*EXERCISE BRIEF*. Transcribe only the lines in the data below falling between the line with "What do Phe56Leu, Met60Ile" and the line with "How does a mutant", including those two lines, and leave out any picture.

-------- DATA RECORDS

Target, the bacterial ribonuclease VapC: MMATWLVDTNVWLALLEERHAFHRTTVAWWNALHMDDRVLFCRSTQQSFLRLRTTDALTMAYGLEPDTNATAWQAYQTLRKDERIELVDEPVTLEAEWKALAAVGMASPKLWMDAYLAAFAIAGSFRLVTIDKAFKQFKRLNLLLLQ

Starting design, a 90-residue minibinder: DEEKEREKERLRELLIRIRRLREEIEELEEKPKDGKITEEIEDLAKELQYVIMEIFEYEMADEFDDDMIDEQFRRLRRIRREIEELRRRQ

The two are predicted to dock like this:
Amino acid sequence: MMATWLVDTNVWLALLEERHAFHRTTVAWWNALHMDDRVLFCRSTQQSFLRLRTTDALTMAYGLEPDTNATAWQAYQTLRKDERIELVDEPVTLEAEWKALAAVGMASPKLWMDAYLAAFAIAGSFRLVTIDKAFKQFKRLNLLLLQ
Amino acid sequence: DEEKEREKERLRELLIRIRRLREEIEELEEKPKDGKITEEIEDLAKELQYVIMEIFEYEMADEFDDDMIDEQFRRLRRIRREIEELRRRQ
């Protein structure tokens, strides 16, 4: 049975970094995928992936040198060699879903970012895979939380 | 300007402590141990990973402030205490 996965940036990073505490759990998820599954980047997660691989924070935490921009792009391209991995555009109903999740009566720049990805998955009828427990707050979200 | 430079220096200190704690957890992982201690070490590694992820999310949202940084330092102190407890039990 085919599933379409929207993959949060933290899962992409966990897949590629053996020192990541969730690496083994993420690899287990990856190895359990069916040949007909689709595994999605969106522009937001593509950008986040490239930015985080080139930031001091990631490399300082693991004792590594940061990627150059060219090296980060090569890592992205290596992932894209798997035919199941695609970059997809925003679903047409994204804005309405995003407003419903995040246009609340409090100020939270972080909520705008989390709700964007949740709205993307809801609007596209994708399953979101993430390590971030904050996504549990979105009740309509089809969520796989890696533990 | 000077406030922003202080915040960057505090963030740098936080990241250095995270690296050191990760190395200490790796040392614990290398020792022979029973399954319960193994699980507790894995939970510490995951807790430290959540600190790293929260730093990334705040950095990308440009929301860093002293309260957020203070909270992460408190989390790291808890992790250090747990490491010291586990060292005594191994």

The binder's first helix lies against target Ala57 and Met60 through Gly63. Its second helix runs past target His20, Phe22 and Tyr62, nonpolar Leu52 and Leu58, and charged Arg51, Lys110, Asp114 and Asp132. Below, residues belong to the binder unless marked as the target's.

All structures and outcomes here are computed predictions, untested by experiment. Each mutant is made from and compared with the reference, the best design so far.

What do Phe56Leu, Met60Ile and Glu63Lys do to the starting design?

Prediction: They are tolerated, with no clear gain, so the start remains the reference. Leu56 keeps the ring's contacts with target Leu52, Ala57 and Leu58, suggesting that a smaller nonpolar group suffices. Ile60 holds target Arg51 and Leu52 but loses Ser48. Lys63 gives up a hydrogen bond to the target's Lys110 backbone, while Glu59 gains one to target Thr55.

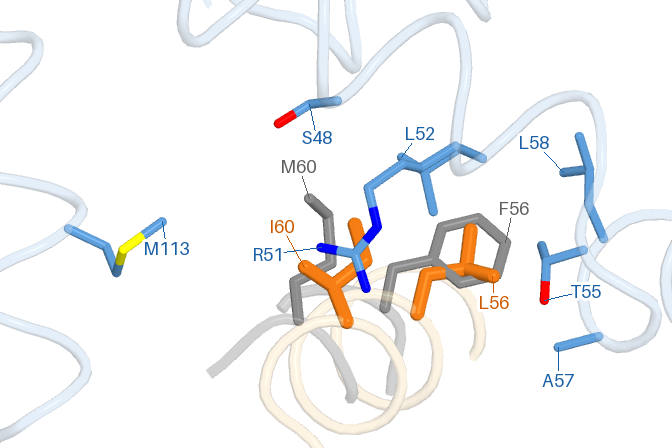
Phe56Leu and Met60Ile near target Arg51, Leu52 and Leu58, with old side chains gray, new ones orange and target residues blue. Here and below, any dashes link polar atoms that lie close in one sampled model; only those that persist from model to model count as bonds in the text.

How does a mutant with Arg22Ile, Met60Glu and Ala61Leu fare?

----------------
-------- DATA RECORDS

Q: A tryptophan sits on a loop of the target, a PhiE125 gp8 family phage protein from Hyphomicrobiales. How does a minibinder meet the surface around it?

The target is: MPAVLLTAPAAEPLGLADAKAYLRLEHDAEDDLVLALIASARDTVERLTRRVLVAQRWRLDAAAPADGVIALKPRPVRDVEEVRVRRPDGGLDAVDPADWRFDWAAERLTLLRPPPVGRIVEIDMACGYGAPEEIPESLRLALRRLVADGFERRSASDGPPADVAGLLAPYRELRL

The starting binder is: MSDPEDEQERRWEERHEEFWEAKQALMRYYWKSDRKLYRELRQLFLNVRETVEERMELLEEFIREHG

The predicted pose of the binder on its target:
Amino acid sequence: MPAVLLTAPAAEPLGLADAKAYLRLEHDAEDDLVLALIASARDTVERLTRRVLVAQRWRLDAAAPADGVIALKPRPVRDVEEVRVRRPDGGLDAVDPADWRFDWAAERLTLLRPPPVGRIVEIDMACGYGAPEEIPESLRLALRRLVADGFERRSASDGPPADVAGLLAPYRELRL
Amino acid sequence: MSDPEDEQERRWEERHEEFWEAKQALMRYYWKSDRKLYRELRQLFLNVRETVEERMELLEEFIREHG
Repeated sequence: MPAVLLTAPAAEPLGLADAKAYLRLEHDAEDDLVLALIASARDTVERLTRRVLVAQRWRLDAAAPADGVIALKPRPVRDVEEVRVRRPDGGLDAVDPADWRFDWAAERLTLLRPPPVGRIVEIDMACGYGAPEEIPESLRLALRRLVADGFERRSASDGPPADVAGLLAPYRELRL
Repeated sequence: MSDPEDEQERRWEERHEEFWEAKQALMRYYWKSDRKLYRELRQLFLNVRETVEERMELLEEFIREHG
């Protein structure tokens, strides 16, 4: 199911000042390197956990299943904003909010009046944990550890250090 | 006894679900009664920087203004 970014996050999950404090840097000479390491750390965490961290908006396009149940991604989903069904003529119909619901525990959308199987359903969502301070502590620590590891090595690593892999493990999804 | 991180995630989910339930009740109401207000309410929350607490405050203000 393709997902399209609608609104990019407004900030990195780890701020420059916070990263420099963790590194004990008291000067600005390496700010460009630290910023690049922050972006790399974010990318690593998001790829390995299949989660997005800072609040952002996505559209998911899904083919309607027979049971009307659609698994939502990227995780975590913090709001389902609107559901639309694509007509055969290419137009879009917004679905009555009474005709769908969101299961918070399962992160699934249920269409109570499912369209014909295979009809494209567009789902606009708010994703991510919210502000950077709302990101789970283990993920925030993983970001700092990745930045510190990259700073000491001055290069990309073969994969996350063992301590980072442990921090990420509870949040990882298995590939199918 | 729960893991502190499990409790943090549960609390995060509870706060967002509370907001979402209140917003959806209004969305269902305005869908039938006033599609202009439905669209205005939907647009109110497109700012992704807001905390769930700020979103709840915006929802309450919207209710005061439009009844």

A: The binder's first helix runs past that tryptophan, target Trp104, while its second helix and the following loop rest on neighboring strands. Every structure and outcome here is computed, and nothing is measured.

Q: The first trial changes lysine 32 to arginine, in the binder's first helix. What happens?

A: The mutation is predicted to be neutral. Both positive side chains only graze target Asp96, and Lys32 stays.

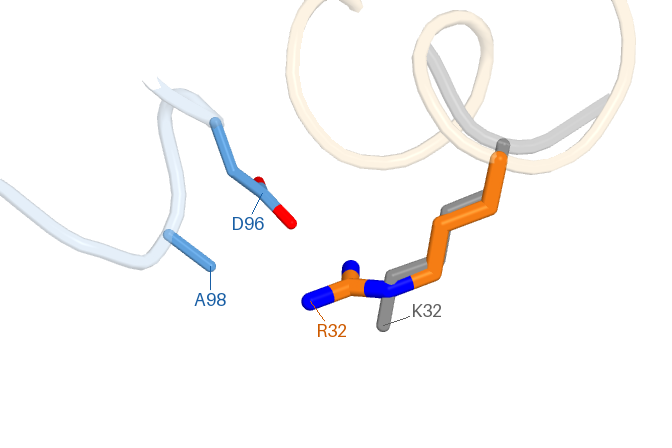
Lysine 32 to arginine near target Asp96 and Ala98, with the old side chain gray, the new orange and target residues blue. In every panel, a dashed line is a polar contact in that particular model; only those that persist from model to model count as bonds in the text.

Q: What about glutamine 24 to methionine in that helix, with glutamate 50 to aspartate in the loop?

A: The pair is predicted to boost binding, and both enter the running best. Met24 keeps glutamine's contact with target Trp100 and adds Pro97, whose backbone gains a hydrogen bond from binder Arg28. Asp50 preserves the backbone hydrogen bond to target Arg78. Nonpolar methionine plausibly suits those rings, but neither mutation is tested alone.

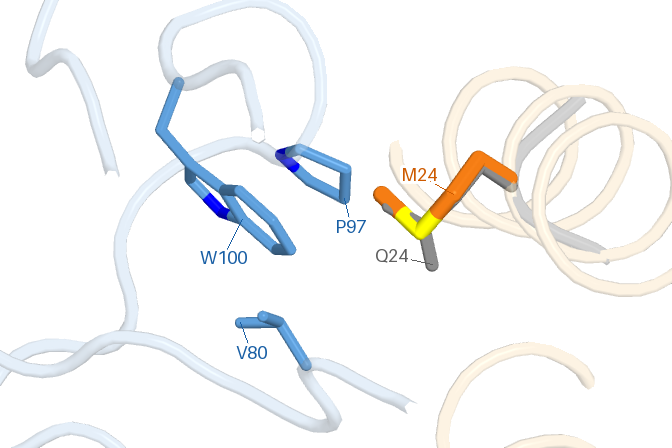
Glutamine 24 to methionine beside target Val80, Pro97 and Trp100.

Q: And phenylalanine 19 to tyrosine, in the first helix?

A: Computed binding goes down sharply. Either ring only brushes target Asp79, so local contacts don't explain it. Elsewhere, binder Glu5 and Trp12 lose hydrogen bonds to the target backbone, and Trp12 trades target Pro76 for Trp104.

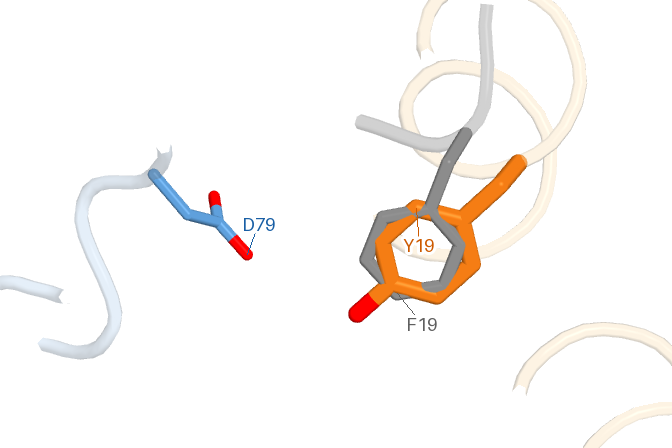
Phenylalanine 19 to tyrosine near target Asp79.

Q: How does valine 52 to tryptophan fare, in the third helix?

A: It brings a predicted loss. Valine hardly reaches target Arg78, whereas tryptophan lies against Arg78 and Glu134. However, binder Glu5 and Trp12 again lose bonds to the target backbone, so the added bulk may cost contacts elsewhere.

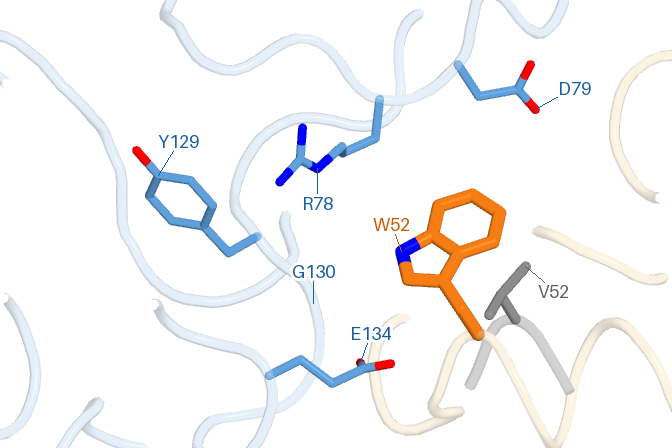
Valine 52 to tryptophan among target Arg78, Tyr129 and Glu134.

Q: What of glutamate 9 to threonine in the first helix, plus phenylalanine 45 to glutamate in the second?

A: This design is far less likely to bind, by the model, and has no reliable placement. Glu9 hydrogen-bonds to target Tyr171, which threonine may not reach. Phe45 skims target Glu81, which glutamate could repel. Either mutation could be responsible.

----------------

*TASK RESULT*.
What do Phe56Leu, Met60Ile and Glu63Lys do to the starting design?

Prediction: They are tolerated, with no clear gain, so the start remains the reference. Leu56 keeps the ring's contacts with target Leu52, Ala57 and Leu58, suggesting that a smaller nonpolar group suffices. Ile60 holds target Arg51 and Leu52 but loses Ser48. Lys63 gives up a hydrogen bond to the target's Lys110 backbone, while Glu59 gains one to target Thr55.

Phe56Leu and Met60Ile near target Arg51, Leu52 and Leu58, with old side chains gray, new ones orange and target residues blue. Here and below, any dashes link polar atoms that lie close in one sampled model; only those that persist from model to model count as bonds in the text.

How does a mutant with Arg22Ile, Met60Glu and Ala61Leu fare?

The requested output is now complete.